To back its claim, India has bought its first-ever Guyanese cargo in March 2021, the Suezmax-sized cargo arrived on April 08. There have been no new India-bound purchases of Liza since. Thus, India’s overall share in Guyanese exports remains rather slim – most of cargoes have been split between Panama, the United States and China. As we will see below, Panama only acts a transhipment site and does not refine Guyanese crude, meaning that Liza’s most likely market outlets are located on the US East Coast and in southern China. Related: Is The Global Oil Industry Relying Too Much On China?

When checking various data providers on the final destination of respective Liza cargoes, Panama would come up as the most frequent one (averaged 78kbpd so far this year). In reality, none of the Liza cargoes actually end up in Panama, most of them are getting transhipped for further deliveries in the Pacific region. Thus, both Panama-bound Liza cargoes of April 2021 have eventually ended up in California – one in Benicia (San Francisco) and the other in Long Beach (Los Angeles). In March 2021, two nominally Panamanian cargoes went to California and the other landed in Quanzhou, China.

There are two main tenets in India’s interest in Guyanese crude. The first, economic, stems from India’s willingness to diversify its crude imports away from the Middle East. Despite its current COVID-triggered difficulties, India’s appetite for crude will continue to increase in the upcoming years. India has been voicing its discontent with OPEC pricing and production policies and securing a new stream would come in very handy for Indian refiners. The second link between Guyana and India might be less evident however still deserves to be noted – the Indo-Guyanese represent the largest ethnic group in Guyana, making up almost half of the population. As opposed to the previous President David Granger (who was Afro-Guyanese and sought no overtures vis-à-vis India), Guyana’s new head of state Irfaan Ali is Indo-Guyanese and this cultural affinity seems to be drawing the two nations together.

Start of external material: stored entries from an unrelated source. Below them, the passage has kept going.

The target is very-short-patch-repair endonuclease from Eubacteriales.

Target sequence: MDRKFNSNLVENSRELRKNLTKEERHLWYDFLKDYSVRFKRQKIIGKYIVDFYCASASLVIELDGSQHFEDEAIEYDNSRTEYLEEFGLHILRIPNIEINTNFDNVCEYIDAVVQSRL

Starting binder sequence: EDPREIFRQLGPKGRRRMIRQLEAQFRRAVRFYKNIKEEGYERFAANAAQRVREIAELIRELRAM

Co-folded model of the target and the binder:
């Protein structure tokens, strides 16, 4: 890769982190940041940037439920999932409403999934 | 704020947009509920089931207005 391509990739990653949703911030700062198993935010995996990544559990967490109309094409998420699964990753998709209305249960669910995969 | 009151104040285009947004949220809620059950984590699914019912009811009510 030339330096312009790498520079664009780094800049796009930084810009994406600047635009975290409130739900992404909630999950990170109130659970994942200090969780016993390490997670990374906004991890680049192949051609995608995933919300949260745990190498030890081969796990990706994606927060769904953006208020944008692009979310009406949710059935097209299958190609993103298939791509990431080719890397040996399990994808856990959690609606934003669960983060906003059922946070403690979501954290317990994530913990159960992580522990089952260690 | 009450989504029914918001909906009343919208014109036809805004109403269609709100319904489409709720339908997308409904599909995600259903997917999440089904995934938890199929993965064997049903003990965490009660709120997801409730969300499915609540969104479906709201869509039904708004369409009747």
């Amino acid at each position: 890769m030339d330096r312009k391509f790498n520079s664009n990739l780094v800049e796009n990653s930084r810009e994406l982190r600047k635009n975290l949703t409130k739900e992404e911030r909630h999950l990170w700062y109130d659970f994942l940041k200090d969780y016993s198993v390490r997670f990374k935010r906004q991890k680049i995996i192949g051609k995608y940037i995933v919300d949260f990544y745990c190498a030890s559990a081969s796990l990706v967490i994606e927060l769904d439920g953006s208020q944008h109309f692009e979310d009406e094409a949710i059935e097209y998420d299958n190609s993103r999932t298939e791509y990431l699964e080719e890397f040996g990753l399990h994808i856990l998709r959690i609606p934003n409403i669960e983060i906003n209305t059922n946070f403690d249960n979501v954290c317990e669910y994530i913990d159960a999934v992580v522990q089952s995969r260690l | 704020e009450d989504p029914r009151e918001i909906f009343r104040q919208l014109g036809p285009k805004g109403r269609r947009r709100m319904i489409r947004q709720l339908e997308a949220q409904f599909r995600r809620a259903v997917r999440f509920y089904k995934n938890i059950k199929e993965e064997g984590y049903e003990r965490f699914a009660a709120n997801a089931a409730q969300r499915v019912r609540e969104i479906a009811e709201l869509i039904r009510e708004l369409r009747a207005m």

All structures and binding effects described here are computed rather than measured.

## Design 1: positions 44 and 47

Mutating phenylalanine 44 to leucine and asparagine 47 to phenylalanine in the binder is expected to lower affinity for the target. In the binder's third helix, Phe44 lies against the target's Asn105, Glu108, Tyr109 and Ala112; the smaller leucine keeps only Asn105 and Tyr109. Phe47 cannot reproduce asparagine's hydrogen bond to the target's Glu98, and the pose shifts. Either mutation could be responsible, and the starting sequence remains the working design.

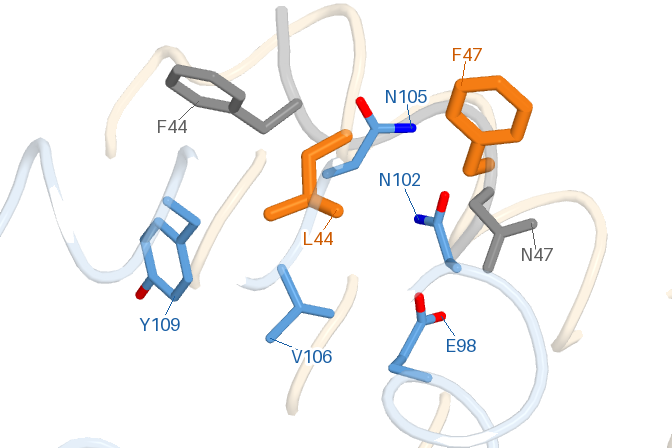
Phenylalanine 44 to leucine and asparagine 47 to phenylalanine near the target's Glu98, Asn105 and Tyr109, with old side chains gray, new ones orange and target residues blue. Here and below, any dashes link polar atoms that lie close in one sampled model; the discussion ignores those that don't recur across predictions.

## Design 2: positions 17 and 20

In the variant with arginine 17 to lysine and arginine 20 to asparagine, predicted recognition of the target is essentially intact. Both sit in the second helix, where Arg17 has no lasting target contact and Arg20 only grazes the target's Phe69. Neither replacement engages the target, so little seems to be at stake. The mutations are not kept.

Even if New Delhi and Georgetown manage to iron out all differences in the upcoming weeks and the Guyanese government is not hindered by political obstructionism, increasing the government’s take to more than 1 cargoes every two month would require substantially increasing overall output levels, at least to stabilize it. Liza production has been hindered by recurring problems with the Liza Destiny FPSO, as recently as this April ExxonMobil was forced to cut down on production rates because of a discharge silencer, an element of the recently reinstalled gas compressor. Unfazed by the upstream helter-skelter, the Guyanese-Indian negotiations are poised to continue, primarily in an effort to find a mutually acceptable pricing formula. How to gauge the progress on the Indo-Guyanese talks? The next Liza cargo that should go to Guyana’s government is due this June – check out where it goes.